My article in Bronte Studies
My article

Saturday 11 November 2017

John Ruskin and WSW

Did John Ruskin play as big a role in William's life as did Charlotte Bronte?

The University of Lancaster is home to a wonderful archive of John Ruskin's work. I spent a day there looking at his diaries and some of the other manuscripts he left.

To me of greatest interest was the 1861 first edition of Selections from the writing of John Ruskin edited by William Smith Williams. It is an alladin's cave. It shows the breadth of his interest, from fine art, through architecture to political economy.

Quite when William first met Ruskin remains unclear, however there is every reason to believe that William read the first volume of his first book Modern Painters very soon after publication in 1843/44.

William was certainly in 1843 a regular contributor to the Athenaeum Periodical. I have found some eight art and theatre reviews which he wrote that year. On 3 February 1844 a lengthy review of Modern Painters by a Graduate of Oxford appeared in the Athenaeum. It was scathing. Who was this young pup saying such modern nonesense. It is clear that William thought otherwise. He shared with Ruskin a love of Turner, especially early Turner landscapes which they both felt followed the path set  out by watercolourist, Samuel Prout.

William would later send a copy of Modern Painters to Charlotte Bronte to assist with the broadening of her mind.

The Smith Elder archive at the National Library of Scotland contains some fascinating further material.

In the 1860s, Ruskin turned his attention to political economy and wrote a series of articles together under the title Unto the Last for the Cornhill Magazine, published by Smith and Elder. He then wrote further lectures which came together in a number of books. In the archive there are personal letters from Ruskin to William concerning the publication of these.


Tuesday 23 May 2017

Who was this man whom they say discovered the Brontes?

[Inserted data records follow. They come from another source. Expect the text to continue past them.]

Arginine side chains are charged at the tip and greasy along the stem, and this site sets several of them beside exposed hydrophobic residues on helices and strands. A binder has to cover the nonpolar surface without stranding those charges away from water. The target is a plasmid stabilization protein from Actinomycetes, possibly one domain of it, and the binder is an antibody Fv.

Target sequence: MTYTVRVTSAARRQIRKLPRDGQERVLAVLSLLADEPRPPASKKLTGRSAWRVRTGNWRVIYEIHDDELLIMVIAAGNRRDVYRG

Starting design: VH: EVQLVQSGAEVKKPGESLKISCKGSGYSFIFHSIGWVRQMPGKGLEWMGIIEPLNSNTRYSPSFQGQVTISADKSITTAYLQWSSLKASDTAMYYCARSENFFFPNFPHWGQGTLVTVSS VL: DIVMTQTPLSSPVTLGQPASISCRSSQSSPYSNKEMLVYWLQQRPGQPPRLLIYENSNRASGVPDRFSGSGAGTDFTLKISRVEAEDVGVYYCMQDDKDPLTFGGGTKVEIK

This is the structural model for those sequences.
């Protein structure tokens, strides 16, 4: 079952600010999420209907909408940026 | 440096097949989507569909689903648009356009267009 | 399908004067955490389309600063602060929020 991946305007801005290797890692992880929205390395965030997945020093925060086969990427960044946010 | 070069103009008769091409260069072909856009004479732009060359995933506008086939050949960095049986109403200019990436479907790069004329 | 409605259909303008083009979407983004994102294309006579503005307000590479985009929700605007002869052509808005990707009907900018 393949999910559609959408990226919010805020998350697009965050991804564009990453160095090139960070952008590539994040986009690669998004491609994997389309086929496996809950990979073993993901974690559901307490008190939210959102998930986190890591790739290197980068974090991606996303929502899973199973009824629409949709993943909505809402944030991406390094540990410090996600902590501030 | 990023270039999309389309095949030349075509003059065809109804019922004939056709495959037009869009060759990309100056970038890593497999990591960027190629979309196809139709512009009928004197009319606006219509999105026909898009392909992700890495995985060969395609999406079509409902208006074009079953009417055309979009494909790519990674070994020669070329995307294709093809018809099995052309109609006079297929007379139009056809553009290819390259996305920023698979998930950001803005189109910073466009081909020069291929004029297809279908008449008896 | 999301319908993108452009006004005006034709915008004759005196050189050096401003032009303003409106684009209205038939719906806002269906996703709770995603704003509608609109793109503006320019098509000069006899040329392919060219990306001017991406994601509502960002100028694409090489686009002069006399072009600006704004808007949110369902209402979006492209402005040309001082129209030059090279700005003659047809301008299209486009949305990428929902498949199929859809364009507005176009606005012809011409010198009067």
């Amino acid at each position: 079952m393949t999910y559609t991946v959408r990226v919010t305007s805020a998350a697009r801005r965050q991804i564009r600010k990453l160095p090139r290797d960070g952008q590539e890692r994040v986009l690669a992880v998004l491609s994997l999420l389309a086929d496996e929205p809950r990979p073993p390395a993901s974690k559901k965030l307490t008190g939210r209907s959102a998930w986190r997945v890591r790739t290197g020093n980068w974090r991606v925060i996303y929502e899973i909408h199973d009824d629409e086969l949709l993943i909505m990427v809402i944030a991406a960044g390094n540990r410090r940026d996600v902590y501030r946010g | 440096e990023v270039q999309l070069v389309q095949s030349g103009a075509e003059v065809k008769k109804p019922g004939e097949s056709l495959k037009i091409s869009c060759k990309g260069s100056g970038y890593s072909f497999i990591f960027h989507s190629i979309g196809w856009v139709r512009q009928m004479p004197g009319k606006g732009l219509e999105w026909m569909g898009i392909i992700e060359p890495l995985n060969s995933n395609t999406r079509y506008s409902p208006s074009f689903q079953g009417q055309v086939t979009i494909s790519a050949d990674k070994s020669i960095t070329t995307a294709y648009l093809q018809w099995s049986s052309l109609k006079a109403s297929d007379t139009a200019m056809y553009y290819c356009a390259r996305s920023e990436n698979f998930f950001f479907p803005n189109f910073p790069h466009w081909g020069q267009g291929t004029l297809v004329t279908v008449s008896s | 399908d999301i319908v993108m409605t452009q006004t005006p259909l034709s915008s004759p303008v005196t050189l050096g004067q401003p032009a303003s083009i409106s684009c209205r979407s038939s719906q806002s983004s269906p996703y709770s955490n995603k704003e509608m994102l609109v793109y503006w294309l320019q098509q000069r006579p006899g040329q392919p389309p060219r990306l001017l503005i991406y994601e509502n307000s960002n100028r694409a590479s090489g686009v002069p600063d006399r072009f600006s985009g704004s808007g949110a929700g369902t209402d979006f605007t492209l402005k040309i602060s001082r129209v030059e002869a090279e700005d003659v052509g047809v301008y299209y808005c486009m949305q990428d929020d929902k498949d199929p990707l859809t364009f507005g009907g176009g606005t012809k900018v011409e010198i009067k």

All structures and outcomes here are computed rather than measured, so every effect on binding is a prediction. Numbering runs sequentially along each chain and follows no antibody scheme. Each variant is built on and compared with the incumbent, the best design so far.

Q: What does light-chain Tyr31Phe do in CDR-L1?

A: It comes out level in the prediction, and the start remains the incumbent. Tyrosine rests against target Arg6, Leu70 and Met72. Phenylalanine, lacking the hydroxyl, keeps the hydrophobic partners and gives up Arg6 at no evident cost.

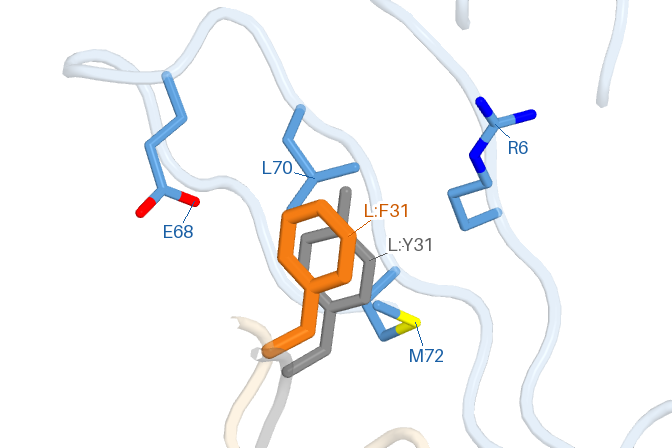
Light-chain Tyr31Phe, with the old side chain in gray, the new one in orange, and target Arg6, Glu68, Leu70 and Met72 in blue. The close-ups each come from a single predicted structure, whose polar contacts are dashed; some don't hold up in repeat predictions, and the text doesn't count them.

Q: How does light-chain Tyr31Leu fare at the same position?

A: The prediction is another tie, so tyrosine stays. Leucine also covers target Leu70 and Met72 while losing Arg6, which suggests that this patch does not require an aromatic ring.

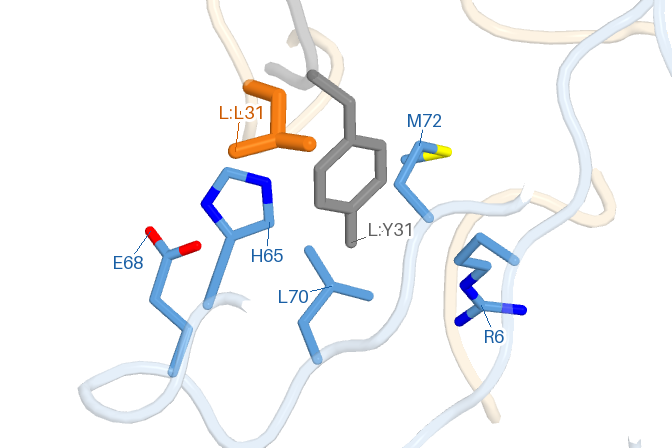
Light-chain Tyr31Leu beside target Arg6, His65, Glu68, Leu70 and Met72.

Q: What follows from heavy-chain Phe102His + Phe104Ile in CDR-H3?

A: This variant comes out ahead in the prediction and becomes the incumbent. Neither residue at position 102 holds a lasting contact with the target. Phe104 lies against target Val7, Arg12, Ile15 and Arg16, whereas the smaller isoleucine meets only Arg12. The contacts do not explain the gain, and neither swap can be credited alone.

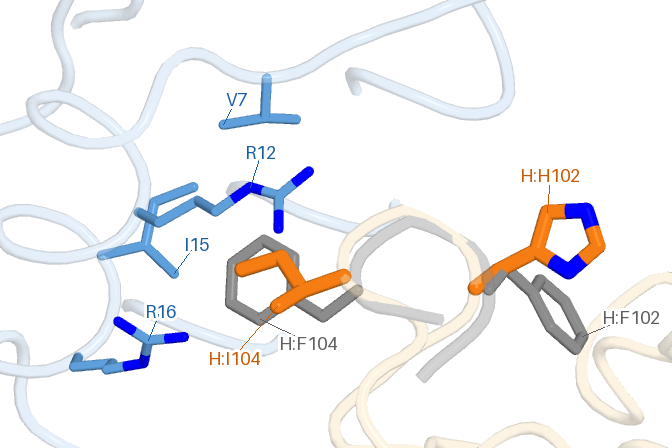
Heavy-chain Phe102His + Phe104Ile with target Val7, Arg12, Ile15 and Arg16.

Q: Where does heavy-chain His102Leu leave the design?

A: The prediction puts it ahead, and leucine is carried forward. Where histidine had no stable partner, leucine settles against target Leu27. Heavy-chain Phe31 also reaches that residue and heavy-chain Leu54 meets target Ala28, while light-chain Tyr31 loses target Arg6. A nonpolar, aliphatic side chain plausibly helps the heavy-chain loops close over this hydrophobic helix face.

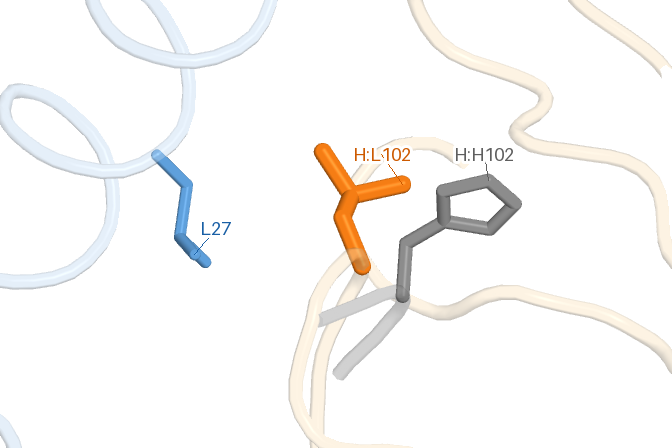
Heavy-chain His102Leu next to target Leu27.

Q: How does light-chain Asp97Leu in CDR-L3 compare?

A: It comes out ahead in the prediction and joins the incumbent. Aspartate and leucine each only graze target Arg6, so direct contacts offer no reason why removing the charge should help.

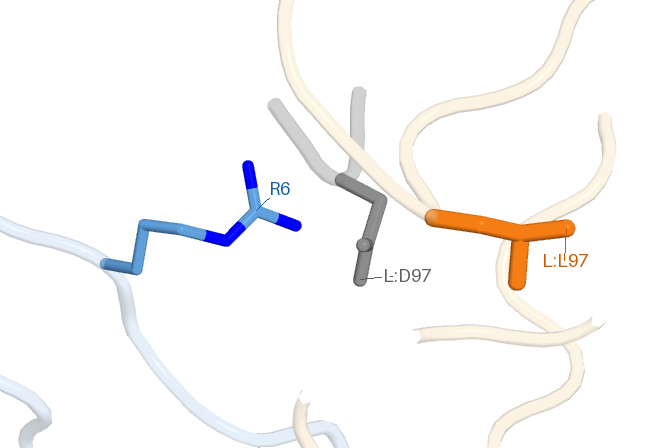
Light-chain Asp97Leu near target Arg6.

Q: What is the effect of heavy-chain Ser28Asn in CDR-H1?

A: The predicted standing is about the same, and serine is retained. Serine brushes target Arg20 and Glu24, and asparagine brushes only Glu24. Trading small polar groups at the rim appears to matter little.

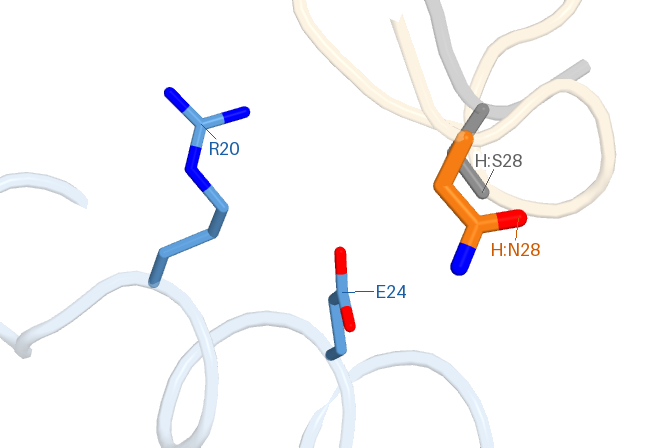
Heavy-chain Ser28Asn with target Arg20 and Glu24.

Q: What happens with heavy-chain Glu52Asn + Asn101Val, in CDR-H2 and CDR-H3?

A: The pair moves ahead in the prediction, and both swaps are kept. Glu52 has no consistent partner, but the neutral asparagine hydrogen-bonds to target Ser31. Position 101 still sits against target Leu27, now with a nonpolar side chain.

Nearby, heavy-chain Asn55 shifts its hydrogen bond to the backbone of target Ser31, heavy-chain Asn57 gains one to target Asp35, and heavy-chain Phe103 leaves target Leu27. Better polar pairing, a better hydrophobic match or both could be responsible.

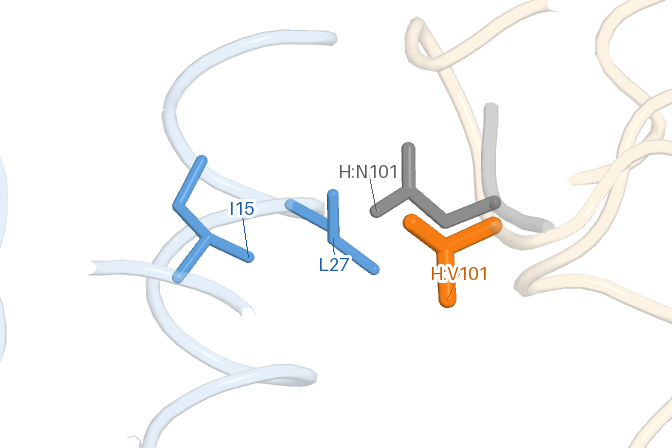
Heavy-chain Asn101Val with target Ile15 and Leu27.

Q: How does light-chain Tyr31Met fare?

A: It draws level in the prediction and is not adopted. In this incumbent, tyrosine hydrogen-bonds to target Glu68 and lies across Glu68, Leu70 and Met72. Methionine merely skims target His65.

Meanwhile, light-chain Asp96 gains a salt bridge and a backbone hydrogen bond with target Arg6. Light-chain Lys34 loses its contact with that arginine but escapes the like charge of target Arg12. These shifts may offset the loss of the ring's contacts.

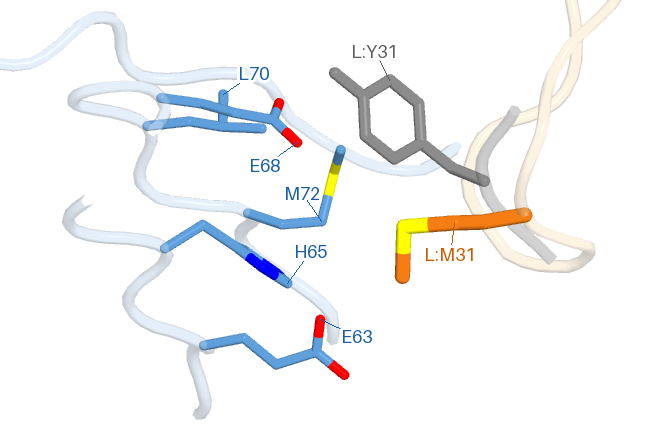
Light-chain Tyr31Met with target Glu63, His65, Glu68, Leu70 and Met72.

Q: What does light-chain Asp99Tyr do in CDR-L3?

Charlotte Bronte described him as pale, mild, stooping man of about fifty.

We know, or can infer, that his schooling brought him into contact with boys who would go on to careers as significant thinkers and writers. We know that his social group included or was close to some of the most exciting thinking of his time. He grew up close to theatre land and both had a great love of theatre and a deep knowledge of it. He had a love of painting, Turner in particular; he wrote on the place of Art in Design. He worked for many years for a ground breaking Lithographer; he wrote on the techniques of Lithography. Yet, his emergence into the public view was from a position as a book keeper, and it would seem not a very good book keeper.

But who really was William Smith Williams?

The book sets out to trace whence he came and whither he went to find the characteristics that enabled him, among many far more eminent, to recognise a groundbreaking shift in the English novel.